Data: 2005-10-17 16:43:12
Temat: ojciec
Od: "uookie" <nookie@[cut]uookie.com>
Pokaż wszystkie nagłówki
boże.. takiego postu jeszcze nie pisałem. pisałem intymnie o kobietach, o
mniej lub bardziej urojonych zaburzeniach, o głupotach. dużo też pisałem o
ojcu, przeważnie nienajlepiej. a teraz napiszę o jego śmierci.
umarł w środę. miał pięćdziesiąt lat. zawał serca. o ojcu mówiło się, że
będzie żył sto lat; tak o siebie dbał. często robił sobie badania, porady u
lekarzy, brał dużo witamin. skarżył się na kręgosłup, ale nigdy na serce.
wuja mojego ojca też umarł na zawał. moja babcia a matka ojca miała wylew.
mój pradziadek też zawał. żadne z nich nie żyło dłużej jak pięćdziesiąt lat.
do tego mój dziadek był sparaliżowany. słabe geny.

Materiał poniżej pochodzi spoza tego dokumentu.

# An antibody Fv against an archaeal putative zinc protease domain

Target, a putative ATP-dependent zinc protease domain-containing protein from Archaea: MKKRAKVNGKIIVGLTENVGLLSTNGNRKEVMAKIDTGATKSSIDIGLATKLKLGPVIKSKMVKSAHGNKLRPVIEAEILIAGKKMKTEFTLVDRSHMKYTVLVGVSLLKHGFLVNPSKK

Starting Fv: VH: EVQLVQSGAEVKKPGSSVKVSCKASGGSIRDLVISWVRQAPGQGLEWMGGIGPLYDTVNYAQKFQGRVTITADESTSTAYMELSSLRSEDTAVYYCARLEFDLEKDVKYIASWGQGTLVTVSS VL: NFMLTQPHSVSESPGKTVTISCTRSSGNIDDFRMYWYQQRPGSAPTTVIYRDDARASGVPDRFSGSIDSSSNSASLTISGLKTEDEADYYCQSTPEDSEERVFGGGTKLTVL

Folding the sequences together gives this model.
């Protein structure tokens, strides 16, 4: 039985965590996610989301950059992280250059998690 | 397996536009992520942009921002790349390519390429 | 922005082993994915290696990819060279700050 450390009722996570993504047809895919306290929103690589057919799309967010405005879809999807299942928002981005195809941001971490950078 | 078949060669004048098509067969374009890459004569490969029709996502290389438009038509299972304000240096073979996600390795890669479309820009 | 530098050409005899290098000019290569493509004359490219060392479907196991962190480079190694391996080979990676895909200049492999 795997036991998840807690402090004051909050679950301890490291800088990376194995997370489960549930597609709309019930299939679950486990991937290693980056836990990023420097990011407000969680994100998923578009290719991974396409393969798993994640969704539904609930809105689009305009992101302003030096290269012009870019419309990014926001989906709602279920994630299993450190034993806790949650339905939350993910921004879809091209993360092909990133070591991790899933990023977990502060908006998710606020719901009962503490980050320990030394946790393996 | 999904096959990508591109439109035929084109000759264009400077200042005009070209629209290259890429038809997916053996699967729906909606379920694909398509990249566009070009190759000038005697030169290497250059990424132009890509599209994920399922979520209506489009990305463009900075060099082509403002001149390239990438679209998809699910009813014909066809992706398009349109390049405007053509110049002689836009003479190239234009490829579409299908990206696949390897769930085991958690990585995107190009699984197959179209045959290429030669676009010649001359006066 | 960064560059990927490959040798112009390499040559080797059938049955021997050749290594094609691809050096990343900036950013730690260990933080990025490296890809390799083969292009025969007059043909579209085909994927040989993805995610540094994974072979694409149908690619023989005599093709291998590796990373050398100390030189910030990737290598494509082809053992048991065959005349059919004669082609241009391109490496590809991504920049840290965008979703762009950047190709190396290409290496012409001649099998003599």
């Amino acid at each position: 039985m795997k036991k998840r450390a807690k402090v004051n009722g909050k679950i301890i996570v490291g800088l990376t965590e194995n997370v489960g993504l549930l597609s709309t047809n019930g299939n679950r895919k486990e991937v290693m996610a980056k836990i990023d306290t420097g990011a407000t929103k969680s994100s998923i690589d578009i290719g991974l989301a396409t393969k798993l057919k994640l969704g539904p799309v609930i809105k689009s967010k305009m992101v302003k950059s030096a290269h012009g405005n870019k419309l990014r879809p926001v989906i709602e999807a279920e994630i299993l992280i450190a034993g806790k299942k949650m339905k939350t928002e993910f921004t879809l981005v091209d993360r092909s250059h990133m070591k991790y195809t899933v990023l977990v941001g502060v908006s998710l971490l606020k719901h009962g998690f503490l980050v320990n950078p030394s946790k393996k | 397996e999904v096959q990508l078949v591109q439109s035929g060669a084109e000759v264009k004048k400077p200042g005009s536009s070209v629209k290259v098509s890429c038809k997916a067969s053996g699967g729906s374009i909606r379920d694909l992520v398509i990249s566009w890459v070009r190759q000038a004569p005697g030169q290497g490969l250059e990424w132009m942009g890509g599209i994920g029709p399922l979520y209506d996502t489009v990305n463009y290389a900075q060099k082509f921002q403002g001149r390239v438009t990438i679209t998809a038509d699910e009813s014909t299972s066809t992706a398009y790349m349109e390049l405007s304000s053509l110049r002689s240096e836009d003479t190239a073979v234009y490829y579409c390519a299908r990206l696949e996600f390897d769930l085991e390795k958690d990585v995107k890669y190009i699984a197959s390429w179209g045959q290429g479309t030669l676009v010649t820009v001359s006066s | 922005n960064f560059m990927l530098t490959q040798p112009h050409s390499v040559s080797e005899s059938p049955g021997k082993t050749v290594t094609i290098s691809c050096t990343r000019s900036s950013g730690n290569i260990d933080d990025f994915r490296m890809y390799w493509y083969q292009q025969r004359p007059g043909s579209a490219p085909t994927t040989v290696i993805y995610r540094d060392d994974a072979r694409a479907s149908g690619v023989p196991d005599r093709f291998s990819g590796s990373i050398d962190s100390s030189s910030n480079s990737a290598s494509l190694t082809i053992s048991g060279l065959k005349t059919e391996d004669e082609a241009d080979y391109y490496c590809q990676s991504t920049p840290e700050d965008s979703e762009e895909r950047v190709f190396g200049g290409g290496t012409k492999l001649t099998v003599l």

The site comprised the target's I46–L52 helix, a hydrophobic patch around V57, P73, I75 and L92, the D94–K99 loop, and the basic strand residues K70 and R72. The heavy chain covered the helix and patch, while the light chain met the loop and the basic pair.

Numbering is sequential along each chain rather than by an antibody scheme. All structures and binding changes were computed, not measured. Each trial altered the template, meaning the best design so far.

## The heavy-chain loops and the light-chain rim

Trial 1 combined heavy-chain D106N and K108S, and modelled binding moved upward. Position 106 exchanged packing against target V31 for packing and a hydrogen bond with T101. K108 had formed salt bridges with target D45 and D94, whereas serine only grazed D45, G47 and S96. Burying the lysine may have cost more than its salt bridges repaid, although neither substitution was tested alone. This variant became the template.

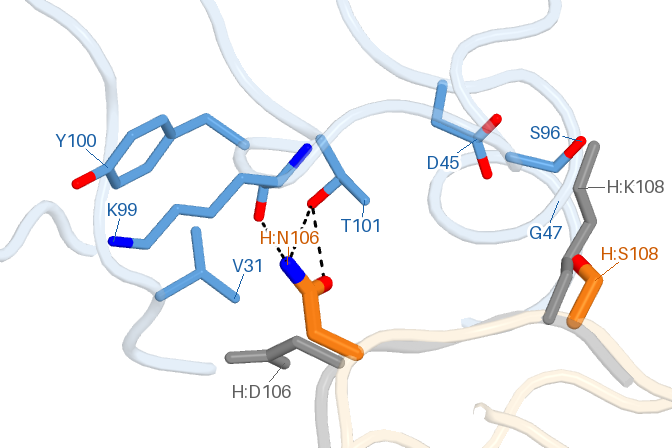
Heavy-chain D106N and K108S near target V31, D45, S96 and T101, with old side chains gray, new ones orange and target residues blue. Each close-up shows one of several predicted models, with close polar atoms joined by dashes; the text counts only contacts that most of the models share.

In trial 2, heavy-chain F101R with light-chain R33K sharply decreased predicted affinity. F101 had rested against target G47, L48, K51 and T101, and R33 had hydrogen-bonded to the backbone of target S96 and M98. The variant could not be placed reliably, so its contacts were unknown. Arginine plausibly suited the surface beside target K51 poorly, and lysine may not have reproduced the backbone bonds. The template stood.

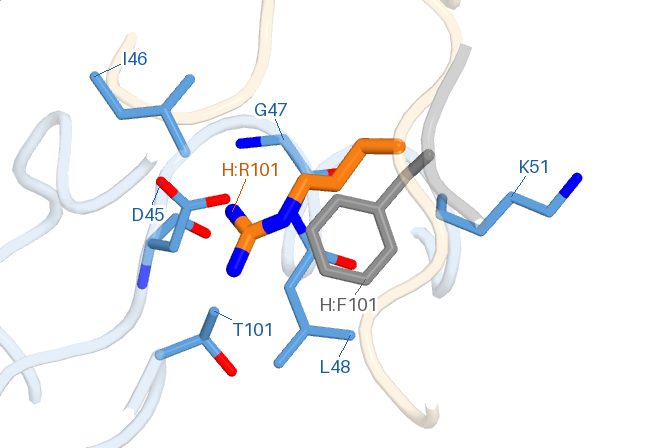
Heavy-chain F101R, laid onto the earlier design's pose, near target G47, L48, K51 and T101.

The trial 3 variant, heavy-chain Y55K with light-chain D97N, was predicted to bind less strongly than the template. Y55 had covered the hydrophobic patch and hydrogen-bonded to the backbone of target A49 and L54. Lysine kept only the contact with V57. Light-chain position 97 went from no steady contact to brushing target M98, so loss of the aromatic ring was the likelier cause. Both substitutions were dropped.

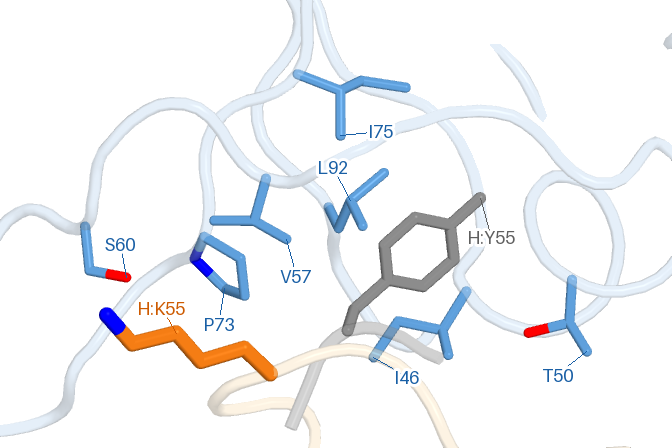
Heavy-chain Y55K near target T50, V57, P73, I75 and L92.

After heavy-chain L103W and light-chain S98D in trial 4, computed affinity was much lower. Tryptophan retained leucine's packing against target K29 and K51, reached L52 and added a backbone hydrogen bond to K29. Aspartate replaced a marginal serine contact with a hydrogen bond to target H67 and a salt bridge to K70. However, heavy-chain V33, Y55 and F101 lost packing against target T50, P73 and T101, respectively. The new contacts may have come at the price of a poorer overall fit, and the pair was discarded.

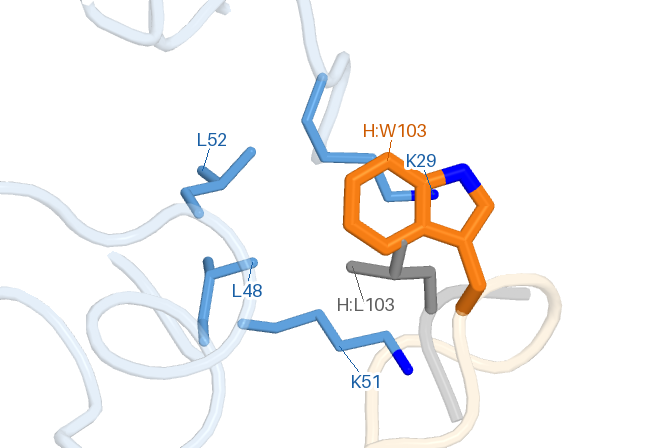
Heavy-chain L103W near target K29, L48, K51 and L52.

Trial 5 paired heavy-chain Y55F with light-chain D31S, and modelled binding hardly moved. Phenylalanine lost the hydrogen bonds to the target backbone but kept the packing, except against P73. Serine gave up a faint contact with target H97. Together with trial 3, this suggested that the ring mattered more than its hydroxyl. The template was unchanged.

ojciec umarł siedząc w fotelu przed włączonym telewizorem. niektórzy mówią
że nie cierpiał, że umarł we śnie. inni że mówią, że gdy człowiek umiera na
zawał, to odczuwa niewyobrażalny ból, jakby serce mu pękało.
wciągu jednego dnia stałem sie z rozwydrzonego dzieciaka którego
interesowała tylko trawka i muzyka electroniczna, stałem się głową rodziny.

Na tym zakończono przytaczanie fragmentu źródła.